As described above, the present invention is provided with an optical position detector for detecting the reflected light by triangulation, discriminates the optical spot shape detected by the optical position detector, and discriminates the discriminated optical spot position. Is provided as an arithmetic processing device for arithmetically processing a three-dimensional shape signal,
Of the detection signals detected by the optical position detector, it is possible to remove spots other than those with a spot shape within a predetermined range, that is, light spots due to secondary and tertiary reflections from points other than the light irradiation point on the measurement surface. When the shape is deformed or the diameter becomes large, it is processed by excluding it from the detection data, and only the discriminated light spot in the predetermined range is taken out, and the three-dimensional shape signal is calculated using this spot position as data. Therefore, when the light irradiation point on the surface to be measured is tilted or at the edge part, it is not processed as detection measurement data, but only the data when the irradiation light hits the measurement point almost vertically is measured. By doing so, it is possible to obtain the effect that the measurement error can be reduced and the precise measurement can be performed.

[Brief description of drawings]

FIG. 1 is a configuration diagram of an embodiment of the present invention.

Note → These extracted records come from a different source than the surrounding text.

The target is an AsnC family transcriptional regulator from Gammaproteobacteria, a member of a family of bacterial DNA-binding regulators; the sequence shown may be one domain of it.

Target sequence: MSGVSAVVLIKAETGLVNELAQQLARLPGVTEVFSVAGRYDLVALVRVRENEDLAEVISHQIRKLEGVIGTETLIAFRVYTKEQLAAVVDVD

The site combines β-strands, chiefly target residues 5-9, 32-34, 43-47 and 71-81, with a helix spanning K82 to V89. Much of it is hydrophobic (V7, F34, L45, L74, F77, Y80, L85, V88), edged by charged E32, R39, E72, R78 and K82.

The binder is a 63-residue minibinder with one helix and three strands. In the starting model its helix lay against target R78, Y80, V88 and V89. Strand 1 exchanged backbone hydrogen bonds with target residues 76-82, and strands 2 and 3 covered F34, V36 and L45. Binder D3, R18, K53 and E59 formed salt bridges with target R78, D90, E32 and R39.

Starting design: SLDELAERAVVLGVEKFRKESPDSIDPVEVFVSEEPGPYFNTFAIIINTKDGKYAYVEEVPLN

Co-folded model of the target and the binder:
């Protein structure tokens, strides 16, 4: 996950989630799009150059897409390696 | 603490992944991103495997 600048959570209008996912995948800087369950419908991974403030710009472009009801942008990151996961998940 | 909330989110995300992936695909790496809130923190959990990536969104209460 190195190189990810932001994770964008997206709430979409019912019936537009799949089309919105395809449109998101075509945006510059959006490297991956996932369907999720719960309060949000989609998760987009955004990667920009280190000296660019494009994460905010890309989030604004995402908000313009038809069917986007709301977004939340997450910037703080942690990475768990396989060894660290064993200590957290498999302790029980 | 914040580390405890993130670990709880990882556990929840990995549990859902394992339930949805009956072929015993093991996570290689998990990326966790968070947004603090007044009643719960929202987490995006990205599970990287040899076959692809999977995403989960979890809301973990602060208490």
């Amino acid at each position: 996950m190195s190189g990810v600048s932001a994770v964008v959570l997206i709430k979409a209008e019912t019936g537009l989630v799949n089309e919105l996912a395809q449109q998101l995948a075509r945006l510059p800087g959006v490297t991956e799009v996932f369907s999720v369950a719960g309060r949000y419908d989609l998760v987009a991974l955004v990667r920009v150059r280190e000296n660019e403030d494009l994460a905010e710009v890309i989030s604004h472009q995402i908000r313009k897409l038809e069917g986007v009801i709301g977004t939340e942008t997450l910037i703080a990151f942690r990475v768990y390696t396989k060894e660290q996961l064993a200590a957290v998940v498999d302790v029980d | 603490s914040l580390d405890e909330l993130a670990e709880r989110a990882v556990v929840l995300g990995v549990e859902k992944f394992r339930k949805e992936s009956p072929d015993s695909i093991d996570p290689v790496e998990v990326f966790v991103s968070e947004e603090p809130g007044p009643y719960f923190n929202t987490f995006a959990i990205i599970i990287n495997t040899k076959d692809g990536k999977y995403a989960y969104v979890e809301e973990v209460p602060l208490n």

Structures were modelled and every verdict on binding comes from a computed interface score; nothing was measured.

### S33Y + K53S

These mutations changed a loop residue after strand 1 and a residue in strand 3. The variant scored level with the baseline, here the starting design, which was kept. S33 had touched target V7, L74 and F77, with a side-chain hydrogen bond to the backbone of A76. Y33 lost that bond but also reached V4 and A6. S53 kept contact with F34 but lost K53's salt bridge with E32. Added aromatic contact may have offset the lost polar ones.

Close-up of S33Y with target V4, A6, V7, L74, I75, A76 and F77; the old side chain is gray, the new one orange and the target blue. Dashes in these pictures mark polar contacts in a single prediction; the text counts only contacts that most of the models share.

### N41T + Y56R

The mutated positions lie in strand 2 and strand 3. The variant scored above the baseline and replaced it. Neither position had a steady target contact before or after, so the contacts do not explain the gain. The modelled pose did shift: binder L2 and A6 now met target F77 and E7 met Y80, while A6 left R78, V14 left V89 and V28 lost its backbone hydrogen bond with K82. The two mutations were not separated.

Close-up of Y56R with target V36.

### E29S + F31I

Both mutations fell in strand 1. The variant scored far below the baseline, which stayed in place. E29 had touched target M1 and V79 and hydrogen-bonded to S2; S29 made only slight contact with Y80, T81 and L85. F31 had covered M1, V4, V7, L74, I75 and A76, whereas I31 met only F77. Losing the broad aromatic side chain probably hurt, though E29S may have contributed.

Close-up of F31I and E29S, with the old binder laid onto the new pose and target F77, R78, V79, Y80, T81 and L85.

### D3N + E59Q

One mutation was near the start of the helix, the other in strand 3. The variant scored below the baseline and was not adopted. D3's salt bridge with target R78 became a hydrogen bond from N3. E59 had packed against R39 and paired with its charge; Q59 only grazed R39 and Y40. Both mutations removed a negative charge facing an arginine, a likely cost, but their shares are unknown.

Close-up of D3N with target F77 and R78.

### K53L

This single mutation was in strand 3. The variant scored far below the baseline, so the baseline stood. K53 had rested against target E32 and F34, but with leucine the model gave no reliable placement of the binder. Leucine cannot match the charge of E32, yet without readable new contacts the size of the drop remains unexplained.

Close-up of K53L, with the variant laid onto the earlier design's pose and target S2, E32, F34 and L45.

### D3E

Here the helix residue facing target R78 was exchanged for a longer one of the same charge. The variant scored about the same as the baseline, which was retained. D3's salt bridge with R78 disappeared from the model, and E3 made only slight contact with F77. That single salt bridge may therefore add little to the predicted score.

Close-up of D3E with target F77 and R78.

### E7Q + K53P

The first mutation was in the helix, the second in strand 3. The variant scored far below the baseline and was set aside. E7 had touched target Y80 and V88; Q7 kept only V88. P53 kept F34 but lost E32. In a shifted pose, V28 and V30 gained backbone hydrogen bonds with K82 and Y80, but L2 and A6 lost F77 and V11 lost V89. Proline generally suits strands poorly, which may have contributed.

FIG. 2 is an explanatory diagram of the present invention.

FIG. 3 is a block diagram of a conventional device.

FIG. 4 is a conventional explanatory view.

[Explanation of symbols]

 1 Laser Oscillator 2, 4 Lens 3 Optical Position Detector 5 Filter 6 Head 7 Object to be Measured 8 Table 9, 10, 11 Motor 12 NC Control Device 13 Arithmetic Processing Device

Claims (2)

[Claims] 1. An apparatus for detecting and measuring the reflected light when a three-dimensional shape is irradiated with a light beam such as a laser by using a triangulation method, and a light position where the spot shape of the reflected light by the triangulation can be measured. A detector is provided, and a light spot shape detected by the light position detector is discriminated and an arithmetic processing unit for arithmetically processing a three-dimensional shape signal is provided with the discriminated light spot position as data. Three-dimensional shape measuring device. 2. An arithmetic processing unit according to claim 1, which discriminates a light spot shape and a light amount detected by an optical position detector, and arithmetically processes a three-dimensional shape signal using the discriminated light spot position as data. A three-dimensional shape measuring device characterized by being provided with.